→ **Problem to work on**: Please copy the lines below exactly, from the first one through the line showing "The predicted pose".
======== Data records ========
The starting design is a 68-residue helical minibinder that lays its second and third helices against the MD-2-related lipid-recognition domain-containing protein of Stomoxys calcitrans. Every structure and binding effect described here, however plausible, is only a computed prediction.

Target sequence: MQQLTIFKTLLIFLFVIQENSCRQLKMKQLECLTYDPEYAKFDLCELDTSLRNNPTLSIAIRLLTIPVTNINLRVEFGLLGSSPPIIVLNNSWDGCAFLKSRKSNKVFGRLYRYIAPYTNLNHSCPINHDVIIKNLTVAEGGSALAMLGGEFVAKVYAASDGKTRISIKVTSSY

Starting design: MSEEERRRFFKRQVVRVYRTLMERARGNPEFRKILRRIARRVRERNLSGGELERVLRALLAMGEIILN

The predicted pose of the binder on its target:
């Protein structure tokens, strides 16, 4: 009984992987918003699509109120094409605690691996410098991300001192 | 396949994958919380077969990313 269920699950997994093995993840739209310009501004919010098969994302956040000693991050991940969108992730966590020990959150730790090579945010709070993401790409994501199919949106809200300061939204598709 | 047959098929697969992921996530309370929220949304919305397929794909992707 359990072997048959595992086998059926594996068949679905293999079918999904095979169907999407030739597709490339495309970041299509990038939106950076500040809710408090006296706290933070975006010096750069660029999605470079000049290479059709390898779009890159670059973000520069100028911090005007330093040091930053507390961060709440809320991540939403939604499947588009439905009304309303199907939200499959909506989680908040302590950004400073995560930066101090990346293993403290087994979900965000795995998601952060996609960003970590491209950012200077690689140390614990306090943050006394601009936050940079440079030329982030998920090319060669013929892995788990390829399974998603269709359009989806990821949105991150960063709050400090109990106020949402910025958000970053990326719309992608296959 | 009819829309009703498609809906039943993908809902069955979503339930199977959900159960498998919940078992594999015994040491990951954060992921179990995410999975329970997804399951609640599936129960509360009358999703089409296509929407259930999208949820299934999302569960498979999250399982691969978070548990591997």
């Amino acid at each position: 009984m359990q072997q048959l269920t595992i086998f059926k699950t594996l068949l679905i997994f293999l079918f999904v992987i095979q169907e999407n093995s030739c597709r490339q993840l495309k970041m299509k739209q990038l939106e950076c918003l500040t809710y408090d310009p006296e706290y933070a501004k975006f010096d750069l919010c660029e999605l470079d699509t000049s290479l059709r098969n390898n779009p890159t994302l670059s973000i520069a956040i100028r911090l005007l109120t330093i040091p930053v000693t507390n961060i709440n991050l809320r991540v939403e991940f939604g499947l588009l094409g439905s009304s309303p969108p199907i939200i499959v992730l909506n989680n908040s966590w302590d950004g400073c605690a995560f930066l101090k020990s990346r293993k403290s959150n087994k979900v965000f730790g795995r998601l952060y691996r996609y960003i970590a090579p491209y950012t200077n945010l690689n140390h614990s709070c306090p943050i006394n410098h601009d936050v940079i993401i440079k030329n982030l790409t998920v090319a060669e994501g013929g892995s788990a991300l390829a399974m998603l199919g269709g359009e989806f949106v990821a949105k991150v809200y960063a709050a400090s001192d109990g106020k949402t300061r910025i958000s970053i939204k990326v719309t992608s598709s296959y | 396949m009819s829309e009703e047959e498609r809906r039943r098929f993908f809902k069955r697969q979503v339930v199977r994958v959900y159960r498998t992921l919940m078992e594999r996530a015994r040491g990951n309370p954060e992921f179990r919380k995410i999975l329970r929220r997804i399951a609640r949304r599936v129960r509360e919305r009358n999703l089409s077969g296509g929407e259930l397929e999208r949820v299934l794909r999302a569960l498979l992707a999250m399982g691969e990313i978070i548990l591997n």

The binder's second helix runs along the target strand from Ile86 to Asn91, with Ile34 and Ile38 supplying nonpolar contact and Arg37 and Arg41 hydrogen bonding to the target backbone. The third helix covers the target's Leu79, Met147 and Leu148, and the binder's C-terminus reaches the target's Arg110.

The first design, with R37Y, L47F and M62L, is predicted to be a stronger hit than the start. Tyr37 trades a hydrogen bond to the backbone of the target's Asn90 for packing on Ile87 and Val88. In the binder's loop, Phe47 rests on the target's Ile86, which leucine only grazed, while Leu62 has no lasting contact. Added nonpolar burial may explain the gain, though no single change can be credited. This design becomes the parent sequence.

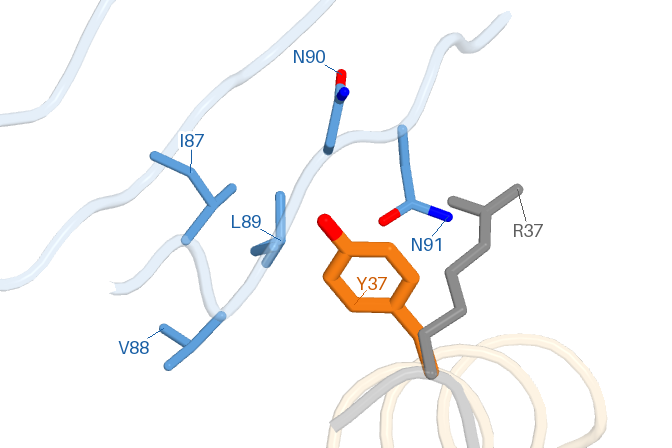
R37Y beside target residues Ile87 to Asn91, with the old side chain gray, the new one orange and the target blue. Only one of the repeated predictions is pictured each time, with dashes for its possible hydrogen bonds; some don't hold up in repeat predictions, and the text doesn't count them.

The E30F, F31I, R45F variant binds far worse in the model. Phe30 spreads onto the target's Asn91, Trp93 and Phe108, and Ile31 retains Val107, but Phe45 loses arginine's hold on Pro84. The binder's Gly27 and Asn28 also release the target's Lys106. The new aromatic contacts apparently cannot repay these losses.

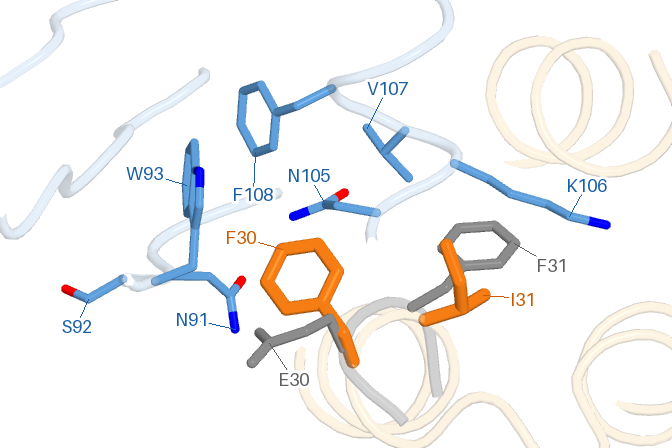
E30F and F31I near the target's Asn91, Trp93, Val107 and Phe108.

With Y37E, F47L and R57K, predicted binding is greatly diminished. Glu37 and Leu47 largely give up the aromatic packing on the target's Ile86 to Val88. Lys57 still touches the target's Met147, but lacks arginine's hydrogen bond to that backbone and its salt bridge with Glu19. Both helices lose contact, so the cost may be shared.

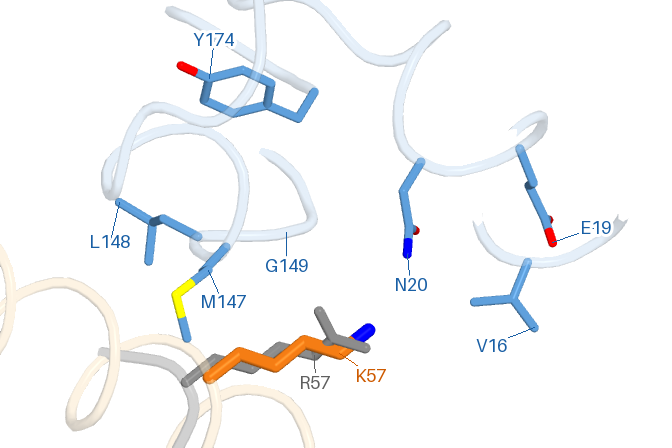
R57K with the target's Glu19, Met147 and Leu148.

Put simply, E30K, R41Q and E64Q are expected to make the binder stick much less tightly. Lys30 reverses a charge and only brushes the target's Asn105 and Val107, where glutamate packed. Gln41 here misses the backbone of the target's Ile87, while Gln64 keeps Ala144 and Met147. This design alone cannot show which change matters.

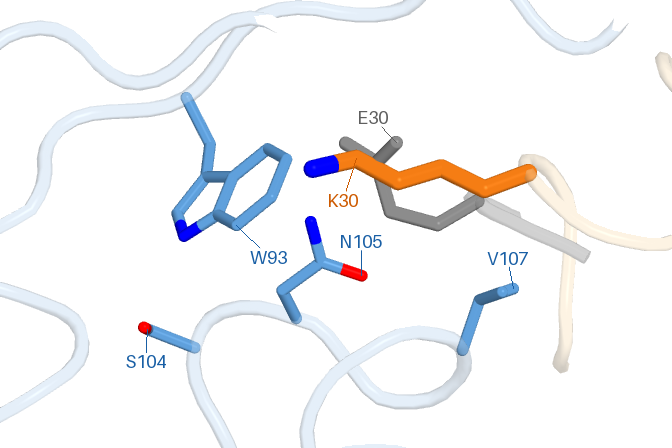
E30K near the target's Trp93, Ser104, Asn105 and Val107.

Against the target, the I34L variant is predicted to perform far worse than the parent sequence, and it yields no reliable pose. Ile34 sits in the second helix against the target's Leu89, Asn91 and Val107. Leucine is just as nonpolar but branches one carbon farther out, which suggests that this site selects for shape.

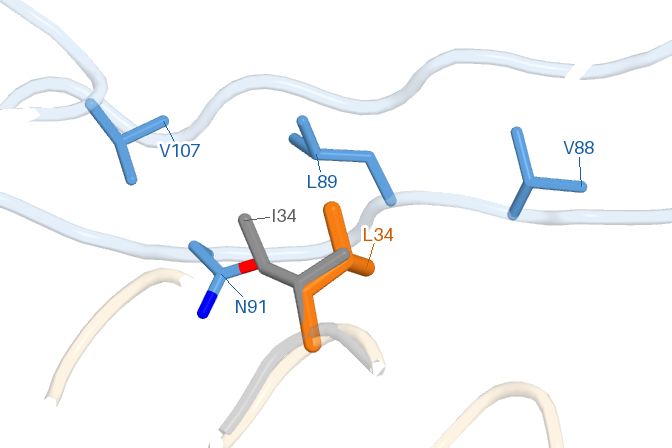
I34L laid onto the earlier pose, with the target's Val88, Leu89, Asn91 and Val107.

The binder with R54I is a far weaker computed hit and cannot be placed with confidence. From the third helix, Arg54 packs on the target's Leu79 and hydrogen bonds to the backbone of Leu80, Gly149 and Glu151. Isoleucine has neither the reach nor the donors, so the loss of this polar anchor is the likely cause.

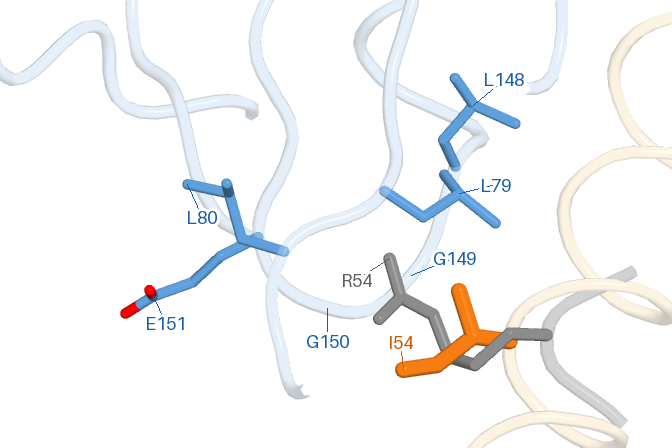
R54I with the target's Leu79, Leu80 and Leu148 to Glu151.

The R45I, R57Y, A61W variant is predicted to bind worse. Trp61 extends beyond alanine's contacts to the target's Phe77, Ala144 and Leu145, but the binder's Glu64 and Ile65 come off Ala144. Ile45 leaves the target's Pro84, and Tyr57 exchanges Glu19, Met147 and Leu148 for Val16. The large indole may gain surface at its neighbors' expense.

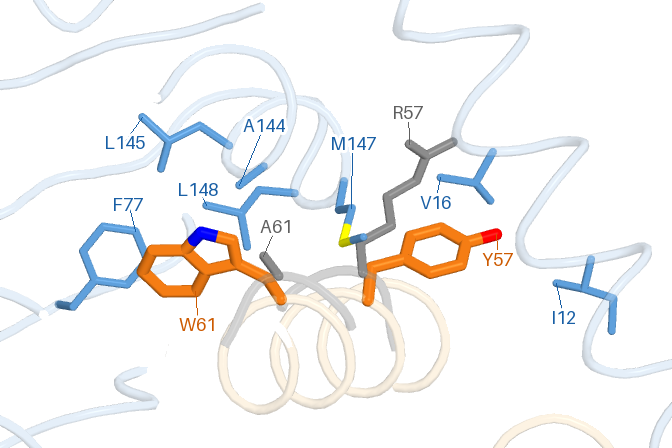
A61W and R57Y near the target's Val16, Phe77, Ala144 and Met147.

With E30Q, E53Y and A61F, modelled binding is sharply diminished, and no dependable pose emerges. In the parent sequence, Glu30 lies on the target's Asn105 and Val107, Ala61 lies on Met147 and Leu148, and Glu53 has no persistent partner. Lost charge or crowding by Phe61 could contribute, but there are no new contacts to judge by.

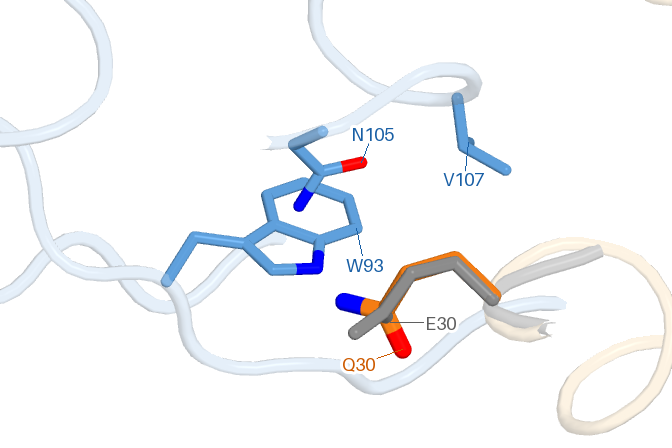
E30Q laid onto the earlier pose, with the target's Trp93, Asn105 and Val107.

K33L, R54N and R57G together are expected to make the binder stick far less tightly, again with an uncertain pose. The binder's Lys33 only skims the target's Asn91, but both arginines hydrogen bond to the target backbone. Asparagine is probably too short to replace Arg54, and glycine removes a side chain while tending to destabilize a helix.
========
→ **Answer to the problem**:
The starting design is a 68-residue helical minibinder that lays its second and third helices against the MD-2-related lipid-recognition domain-containing protein of Stomoxys calcitrans. Every structure and binding effect described here, however plausible, is only a computed prediction.

Target sequence: MQQLTIFKTLLIFLFVIQENSCRQLKMKQLECLTYDPEYAKFDLCELDTSLRNNPTLSIAIRLLTIPVTNINLRVEFGLLGSSPPIIVLNNSWDGCAFLKSRKSNKVFGRLYRYIAPYTNLNHSCPINHDVIIKNLTVAEGGSALAMLGGEFVAKVYAASDGKTRISIKVTSSY

Starting design: MSEEERRRFFKRQVVRVYRTLMERARGNPEFRKILRRIARRVRERNLSGGELERVLRALLAMGEIILN

The predicted pose of the binder on its target:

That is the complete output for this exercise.